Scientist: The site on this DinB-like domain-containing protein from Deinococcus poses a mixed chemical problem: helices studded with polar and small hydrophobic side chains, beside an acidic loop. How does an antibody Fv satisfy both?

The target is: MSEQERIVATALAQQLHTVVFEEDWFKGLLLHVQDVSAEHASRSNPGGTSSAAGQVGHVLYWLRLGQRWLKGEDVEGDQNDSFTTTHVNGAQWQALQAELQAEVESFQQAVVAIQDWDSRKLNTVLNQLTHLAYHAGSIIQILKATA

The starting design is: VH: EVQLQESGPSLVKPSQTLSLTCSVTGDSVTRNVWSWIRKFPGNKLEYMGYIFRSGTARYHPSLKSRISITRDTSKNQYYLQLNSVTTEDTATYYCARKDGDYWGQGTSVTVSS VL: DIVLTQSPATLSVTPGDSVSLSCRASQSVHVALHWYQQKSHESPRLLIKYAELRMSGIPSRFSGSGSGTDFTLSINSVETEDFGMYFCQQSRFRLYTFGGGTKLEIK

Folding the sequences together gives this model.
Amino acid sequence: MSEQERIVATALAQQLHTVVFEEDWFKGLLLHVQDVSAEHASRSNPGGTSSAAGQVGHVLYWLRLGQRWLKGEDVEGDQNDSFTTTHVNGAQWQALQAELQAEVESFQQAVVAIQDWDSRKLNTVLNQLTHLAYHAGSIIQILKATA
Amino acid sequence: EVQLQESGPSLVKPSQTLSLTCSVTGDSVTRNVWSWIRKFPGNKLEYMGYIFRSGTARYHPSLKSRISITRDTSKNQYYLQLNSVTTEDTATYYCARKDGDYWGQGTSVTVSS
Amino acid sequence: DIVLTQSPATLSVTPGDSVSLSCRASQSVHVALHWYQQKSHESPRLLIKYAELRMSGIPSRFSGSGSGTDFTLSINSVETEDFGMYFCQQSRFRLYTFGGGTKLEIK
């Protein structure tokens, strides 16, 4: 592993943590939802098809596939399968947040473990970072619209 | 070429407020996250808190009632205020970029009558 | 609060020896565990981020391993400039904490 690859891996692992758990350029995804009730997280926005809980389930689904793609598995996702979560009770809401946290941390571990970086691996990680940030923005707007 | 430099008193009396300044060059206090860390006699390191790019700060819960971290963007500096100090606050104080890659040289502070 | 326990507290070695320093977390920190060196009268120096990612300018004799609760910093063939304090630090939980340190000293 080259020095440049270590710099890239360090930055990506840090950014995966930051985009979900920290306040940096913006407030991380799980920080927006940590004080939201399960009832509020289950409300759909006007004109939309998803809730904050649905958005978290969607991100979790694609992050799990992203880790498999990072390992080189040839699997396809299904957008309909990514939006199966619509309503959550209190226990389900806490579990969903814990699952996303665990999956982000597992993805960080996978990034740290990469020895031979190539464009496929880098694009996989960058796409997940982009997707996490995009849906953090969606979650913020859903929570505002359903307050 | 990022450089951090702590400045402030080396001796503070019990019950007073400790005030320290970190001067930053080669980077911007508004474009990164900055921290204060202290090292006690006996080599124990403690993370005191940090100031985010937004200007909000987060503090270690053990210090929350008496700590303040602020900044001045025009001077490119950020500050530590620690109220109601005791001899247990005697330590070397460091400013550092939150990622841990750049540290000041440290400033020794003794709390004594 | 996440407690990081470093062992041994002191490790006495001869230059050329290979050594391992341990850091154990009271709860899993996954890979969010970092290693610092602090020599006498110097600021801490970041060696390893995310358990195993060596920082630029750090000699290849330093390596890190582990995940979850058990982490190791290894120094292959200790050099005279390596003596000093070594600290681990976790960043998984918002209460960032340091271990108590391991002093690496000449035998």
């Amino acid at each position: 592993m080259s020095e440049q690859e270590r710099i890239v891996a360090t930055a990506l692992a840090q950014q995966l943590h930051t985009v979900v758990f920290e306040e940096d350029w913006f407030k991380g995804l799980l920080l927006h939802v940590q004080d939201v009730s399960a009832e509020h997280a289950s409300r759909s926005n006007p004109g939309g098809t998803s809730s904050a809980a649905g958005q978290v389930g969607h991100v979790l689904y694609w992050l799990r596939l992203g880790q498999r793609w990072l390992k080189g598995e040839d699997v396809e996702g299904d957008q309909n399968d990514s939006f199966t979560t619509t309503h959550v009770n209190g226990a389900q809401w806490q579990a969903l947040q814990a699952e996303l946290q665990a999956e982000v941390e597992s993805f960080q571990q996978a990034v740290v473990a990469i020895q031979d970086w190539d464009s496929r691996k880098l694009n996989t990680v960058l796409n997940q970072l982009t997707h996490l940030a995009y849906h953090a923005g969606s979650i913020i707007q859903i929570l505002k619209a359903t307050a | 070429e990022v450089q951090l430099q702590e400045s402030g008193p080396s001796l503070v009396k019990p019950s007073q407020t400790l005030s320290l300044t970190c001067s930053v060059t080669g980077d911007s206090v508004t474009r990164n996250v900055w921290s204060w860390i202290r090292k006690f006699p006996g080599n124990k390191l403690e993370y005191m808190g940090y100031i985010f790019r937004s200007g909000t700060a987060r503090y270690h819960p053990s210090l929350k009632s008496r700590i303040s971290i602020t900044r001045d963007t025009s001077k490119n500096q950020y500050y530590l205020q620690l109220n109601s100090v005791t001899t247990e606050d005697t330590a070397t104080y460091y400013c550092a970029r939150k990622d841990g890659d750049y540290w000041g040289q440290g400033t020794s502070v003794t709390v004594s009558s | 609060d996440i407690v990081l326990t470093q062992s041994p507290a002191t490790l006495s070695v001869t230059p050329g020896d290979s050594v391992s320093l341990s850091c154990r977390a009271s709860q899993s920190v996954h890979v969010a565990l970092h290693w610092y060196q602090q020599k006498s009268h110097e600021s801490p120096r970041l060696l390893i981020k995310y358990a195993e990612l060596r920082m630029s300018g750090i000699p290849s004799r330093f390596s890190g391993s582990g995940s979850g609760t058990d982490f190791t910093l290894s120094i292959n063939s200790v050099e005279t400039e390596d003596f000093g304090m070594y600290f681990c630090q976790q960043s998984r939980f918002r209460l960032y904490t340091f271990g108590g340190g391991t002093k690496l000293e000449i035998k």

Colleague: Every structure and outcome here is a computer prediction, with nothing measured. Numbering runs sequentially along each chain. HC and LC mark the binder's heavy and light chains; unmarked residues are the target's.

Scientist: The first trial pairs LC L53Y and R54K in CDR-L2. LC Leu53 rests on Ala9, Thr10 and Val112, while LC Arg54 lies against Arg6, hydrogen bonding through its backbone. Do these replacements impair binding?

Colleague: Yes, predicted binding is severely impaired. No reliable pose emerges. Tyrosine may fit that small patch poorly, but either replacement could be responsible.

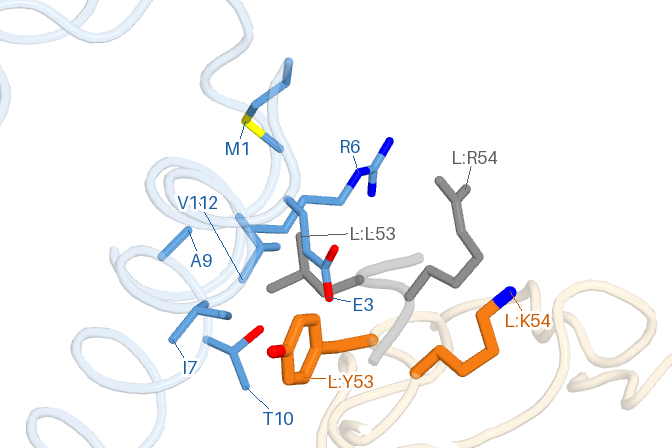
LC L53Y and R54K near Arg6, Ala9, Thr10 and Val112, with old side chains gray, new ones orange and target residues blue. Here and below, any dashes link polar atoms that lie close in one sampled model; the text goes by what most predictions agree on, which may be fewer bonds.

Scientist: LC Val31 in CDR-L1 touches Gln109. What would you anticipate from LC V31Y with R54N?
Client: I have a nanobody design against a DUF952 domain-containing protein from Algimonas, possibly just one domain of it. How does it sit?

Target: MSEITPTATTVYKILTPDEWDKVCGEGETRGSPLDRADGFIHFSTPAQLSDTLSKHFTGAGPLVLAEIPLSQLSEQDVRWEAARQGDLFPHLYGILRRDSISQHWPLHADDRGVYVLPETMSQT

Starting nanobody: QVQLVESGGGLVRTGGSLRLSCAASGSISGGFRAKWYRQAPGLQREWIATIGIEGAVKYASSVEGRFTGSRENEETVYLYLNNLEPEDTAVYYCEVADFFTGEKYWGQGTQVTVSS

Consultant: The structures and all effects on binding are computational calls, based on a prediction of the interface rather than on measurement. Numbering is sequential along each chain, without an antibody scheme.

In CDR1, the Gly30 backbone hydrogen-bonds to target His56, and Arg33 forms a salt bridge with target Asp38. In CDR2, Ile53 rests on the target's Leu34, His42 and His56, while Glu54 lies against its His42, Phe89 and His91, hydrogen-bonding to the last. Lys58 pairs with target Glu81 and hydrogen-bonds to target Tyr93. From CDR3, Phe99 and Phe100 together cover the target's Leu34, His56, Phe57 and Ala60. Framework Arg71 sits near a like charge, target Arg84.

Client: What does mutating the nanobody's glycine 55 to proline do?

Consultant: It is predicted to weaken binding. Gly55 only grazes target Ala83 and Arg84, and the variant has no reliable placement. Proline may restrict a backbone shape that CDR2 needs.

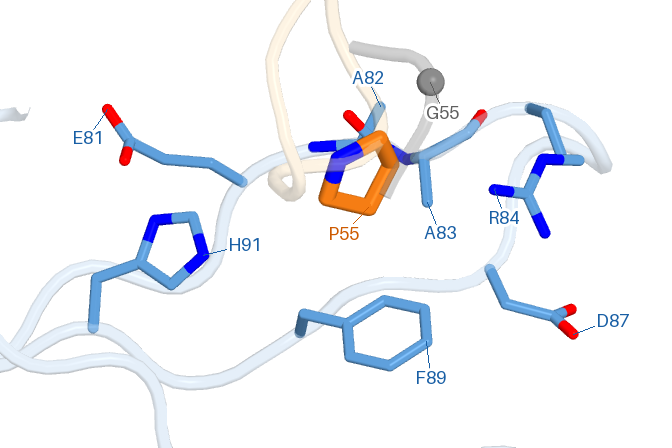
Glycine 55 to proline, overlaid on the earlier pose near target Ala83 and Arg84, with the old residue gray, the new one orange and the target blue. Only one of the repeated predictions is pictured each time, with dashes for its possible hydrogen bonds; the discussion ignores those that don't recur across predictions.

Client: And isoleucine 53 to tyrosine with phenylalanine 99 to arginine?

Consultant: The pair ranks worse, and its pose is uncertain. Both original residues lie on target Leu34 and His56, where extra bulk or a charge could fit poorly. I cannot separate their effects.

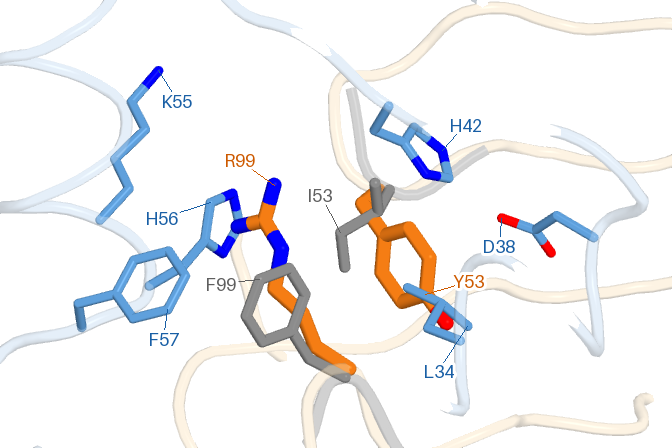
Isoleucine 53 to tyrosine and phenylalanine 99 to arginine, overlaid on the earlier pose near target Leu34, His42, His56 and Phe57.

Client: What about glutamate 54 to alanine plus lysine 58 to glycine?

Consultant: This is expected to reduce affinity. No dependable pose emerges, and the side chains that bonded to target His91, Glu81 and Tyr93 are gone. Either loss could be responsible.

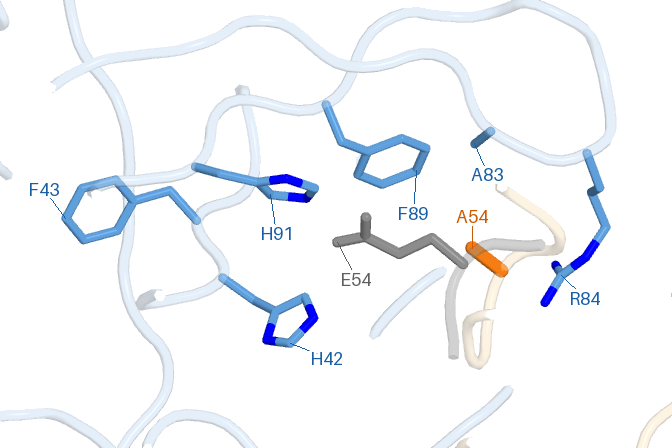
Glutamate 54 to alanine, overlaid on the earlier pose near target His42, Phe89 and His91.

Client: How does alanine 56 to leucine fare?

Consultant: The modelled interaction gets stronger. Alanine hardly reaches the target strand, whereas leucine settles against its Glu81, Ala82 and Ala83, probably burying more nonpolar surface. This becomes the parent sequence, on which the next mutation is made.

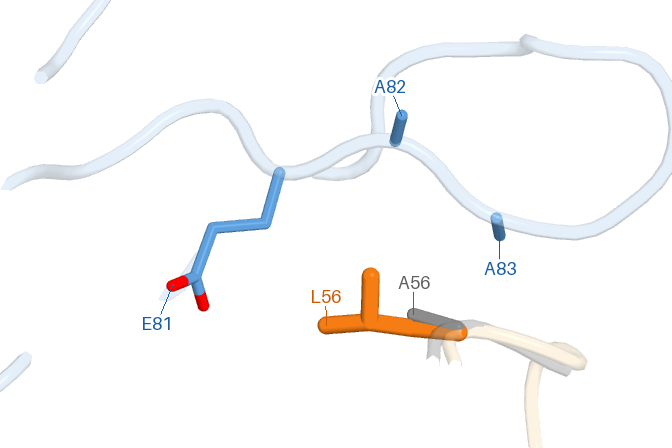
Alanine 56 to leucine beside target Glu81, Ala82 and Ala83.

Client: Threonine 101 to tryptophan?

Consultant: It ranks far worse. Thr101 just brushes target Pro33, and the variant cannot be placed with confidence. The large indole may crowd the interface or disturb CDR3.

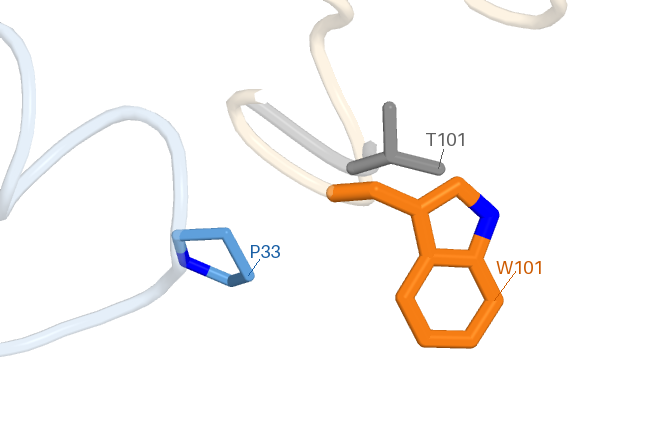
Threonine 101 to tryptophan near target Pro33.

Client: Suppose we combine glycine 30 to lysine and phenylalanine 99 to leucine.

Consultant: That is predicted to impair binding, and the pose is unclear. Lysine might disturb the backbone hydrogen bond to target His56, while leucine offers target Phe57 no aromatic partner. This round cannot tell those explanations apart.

◆ Exercise requirements
Wherever a line in the listing contains the word "phenylalanine", copy that line out.

◆ Written solution
Client: And isoleucine 53 to tyrosine with phenylalanine 99 to arginine?
Isoleucine 53 to tyrosine and phenylalanine 99 to arginine, overlaid on the earlier pose near target Leu34, His42, His56 and Phe57.
Client: Suppose we combine glycine 30 to lysine and phenylalanine 99 to leucine.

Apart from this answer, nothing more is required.